## EXERCISE DIRECTIONS
Check each line of the material. Copy those containing "model".

=======

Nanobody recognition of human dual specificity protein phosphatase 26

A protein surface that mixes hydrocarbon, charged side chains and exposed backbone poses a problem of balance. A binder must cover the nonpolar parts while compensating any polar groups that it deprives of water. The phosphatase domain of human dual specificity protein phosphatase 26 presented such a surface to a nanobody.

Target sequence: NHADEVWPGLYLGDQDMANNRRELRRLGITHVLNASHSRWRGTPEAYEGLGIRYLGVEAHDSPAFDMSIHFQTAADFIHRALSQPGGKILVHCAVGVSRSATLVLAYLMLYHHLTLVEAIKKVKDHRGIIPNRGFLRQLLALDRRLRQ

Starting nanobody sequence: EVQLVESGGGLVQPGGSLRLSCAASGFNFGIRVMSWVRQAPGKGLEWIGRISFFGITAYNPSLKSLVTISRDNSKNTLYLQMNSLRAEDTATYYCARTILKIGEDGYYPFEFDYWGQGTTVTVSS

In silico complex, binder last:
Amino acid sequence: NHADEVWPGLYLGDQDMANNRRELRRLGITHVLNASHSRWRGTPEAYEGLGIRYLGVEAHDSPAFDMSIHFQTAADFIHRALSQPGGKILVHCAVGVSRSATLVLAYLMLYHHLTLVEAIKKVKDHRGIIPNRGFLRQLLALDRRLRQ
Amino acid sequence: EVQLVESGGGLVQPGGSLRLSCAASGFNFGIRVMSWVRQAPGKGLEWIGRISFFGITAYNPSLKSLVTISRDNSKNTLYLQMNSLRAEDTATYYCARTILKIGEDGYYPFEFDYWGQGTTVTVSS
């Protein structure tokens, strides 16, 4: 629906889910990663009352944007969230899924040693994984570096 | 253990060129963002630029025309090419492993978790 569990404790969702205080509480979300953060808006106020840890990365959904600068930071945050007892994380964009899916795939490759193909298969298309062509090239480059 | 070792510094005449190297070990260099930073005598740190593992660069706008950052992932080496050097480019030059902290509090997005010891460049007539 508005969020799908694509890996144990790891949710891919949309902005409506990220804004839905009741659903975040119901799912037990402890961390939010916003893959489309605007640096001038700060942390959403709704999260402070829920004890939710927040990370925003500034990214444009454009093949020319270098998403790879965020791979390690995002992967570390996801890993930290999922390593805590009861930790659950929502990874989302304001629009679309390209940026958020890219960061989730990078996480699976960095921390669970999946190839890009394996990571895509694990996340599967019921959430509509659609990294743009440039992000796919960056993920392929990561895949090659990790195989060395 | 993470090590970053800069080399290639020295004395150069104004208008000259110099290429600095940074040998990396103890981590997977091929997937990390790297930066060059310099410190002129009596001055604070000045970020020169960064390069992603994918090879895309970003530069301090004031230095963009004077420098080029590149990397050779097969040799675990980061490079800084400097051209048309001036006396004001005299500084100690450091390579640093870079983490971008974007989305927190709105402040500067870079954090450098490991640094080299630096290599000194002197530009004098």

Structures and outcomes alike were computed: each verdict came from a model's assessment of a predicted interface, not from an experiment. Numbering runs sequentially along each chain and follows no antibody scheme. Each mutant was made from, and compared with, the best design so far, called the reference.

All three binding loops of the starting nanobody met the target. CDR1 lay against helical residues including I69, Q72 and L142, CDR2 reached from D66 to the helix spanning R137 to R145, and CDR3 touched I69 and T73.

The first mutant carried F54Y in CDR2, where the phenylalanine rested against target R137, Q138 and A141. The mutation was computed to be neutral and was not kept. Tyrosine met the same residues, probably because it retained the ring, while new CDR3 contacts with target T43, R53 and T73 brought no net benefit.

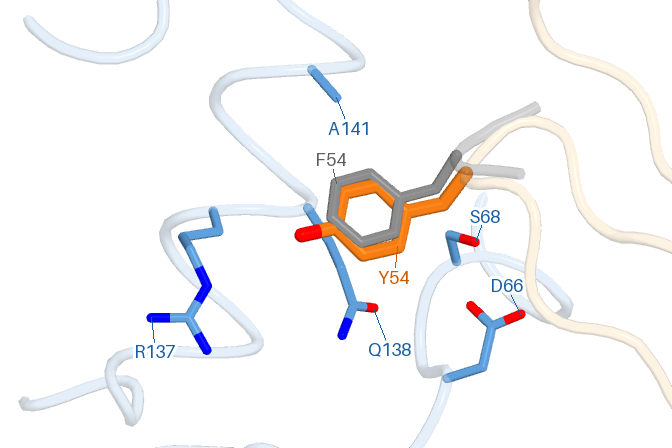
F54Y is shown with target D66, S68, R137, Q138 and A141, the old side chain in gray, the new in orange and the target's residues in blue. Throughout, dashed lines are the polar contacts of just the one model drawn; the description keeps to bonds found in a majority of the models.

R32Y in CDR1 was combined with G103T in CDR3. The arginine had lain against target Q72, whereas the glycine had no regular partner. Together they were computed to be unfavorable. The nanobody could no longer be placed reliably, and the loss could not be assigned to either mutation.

=======

## ANSWER TO THIS PROBLEM
Structures and outcomes alike were computed: each verdict came from a model's assessment of a predicted interface, not from an experiment. Numbering runs sequentially along each chain and follows no antibody scheme. Each mutant was made from, and compared with, the best design so far, called the reference.
F54Y is shown with target D66, S68, R137, Q138 and A141, the old side chain in gray, the new in orange and the target's residues in blue. Throughout, dashed lines are the polar contacts of just the one model drawn; the description keeps to bonds found in a majority of the models.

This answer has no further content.